=== What you should do ===
One part of the entries below is wanted: the lines from the one containing "In trial 2, Phe64" through the one containing "The target is". Write those out exactly and nothing else.

=== Dataset extract ===
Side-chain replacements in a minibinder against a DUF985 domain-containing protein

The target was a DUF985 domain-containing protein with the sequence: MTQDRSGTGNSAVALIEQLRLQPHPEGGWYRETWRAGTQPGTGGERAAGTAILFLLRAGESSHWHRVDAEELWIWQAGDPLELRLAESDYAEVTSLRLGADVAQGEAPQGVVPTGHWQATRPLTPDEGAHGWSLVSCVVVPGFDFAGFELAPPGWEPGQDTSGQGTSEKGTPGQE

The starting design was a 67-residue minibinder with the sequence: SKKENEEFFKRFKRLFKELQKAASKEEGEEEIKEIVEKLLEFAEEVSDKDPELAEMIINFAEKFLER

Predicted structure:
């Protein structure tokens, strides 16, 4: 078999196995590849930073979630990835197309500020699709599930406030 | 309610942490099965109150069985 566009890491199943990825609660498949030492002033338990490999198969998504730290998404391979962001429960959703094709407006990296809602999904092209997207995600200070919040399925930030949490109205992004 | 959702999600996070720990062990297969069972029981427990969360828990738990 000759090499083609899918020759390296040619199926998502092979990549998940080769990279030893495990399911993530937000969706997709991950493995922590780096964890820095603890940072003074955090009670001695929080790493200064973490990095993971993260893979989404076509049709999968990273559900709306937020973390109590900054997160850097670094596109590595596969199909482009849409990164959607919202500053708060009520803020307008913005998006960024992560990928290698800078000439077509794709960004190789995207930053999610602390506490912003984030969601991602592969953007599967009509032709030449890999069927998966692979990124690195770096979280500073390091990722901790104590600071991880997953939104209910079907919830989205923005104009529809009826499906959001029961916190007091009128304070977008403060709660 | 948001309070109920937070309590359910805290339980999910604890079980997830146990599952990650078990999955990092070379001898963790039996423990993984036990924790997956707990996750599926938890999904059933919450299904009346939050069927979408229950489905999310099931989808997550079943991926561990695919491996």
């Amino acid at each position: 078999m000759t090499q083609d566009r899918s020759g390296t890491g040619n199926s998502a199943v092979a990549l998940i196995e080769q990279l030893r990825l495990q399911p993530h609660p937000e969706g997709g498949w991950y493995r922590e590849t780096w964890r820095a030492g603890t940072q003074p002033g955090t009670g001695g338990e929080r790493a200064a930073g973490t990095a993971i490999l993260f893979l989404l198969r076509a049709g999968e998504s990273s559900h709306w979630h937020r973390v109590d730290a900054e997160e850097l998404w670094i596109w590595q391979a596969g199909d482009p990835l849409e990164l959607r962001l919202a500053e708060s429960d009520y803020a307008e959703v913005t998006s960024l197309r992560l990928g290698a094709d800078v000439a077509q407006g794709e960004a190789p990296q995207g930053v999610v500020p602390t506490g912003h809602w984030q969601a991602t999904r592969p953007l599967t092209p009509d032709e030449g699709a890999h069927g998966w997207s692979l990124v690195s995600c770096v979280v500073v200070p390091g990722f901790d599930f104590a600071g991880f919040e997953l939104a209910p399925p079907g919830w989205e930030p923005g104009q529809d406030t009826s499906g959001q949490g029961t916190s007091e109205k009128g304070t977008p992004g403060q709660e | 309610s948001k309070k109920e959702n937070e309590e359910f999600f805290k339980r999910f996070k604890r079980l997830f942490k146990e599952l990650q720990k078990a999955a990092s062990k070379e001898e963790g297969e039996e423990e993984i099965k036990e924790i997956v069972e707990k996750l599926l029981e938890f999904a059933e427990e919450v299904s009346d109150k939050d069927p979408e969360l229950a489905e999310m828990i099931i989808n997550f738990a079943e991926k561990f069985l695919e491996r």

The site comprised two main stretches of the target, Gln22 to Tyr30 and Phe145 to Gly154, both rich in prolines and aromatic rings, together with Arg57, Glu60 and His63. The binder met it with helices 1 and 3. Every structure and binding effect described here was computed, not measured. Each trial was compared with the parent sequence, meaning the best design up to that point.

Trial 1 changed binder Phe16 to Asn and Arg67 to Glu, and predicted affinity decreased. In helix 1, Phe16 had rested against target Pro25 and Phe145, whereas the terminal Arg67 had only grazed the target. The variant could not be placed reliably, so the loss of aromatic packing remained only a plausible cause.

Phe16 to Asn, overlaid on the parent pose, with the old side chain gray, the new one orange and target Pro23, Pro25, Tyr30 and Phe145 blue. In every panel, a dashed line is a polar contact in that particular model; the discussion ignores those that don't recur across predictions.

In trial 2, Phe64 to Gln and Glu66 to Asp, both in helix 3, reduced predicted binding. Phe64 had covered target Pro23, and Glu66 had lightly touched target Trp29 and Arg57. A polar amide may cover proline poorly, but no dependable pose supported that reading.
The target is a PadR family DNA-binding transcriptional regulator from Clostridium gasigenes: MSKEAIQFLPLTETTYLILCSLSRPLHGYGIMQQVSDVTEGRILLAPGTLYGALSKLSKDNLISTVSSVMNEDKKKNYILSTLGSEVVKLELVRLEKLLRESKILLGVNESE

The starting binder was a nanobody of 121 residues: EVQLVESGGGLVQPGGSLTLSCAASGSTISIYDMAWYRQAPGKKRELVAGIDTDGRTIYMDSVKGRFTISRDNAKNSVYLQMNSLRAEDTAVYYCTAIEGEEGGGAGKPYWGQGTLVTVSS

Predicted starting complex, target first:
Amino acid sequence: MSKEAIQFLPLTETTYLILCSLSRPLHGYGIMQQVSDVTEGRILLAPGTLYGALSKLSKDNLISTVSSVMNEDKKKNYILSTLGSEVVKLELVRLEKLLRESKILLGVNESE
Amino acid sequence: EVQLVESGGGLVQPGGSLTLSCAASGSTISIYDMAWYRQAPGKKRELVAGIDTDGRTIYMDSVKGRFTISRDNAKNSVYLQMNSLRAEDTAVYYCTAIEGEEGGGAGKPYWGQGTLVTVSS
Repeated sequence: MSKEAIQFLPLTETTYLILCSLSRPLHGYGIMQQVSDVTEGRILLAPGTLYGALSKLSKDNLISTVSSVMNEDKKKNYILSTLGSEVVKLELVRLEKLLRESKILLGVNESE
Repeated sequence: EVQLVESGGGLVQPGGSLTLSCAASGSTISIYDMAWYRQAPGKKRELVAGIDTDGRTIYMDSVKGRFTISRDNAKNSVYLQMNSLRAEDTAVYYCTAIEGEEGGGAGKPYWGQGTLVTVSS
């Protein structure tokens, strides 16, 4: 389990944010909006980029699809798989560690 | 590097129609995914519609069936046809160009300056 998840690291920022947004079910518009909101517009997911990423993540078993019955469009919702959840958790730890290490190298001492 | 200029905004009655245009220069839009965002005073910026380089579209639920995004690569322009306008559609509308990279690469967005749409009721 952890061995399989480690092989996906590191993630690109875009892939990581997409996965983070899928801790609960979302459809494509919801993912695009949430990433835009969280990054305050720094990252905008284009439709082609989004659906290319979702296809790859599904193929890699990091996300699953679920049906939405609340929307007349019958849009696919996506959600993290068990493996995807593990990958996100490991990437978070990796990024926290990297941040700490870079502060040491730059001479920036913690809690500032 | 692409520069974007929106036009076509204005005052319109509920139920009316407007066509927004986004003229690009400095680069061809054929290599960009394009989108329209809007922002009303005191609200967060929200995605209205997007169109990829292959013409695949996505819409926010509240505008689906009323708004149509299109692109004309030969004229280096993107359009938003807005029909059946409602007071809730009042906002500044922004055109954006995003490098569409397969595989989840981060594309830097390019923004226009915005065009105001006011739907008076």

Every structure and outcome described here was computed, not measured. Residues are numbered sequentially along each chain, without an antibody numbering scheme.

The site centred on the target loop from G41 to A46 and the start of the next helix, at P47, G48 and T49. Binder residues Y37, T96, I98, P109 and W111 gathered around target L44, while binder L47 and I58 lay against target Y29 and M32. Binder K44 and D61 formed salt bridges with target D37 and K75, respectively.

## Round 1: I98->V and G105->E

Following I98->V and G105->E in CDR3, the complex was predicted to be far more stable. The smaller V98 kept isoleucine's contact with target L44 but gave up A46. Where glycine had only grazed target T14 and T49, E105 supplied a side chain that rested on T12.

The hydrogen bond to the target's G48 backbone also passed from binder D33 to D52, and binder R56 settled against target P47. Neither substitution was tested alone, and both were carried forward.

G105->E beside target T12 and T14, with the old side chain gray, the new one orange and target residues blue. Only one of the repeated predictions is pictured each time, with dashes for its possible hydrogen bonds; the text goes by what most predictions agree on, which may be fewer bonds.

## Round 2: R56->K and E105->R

=== Task output ===
In trial 2, Phe64 to Gln and Glu66 to Asp, both in helix 3, reduced predicted binding. Phe64 had covered target Pro23, and Glu66 had lightly touched target Trp29 and Arg57. A polar amide may cover proline poorly, but no dependable pose supported that reading.
The target is a PadR family DNA-binding transcriptional regulator from Clostridium gasigenes: MSKEAIQFLPLTETTYLILCSLSRPLHGYGIMQQVSDVTEGRILLAPGTLYGALSKLSKDNLISTVSSVMNEDKKKNYILSTLGSEVVKLELVRLEKLLRESKILLGVNESE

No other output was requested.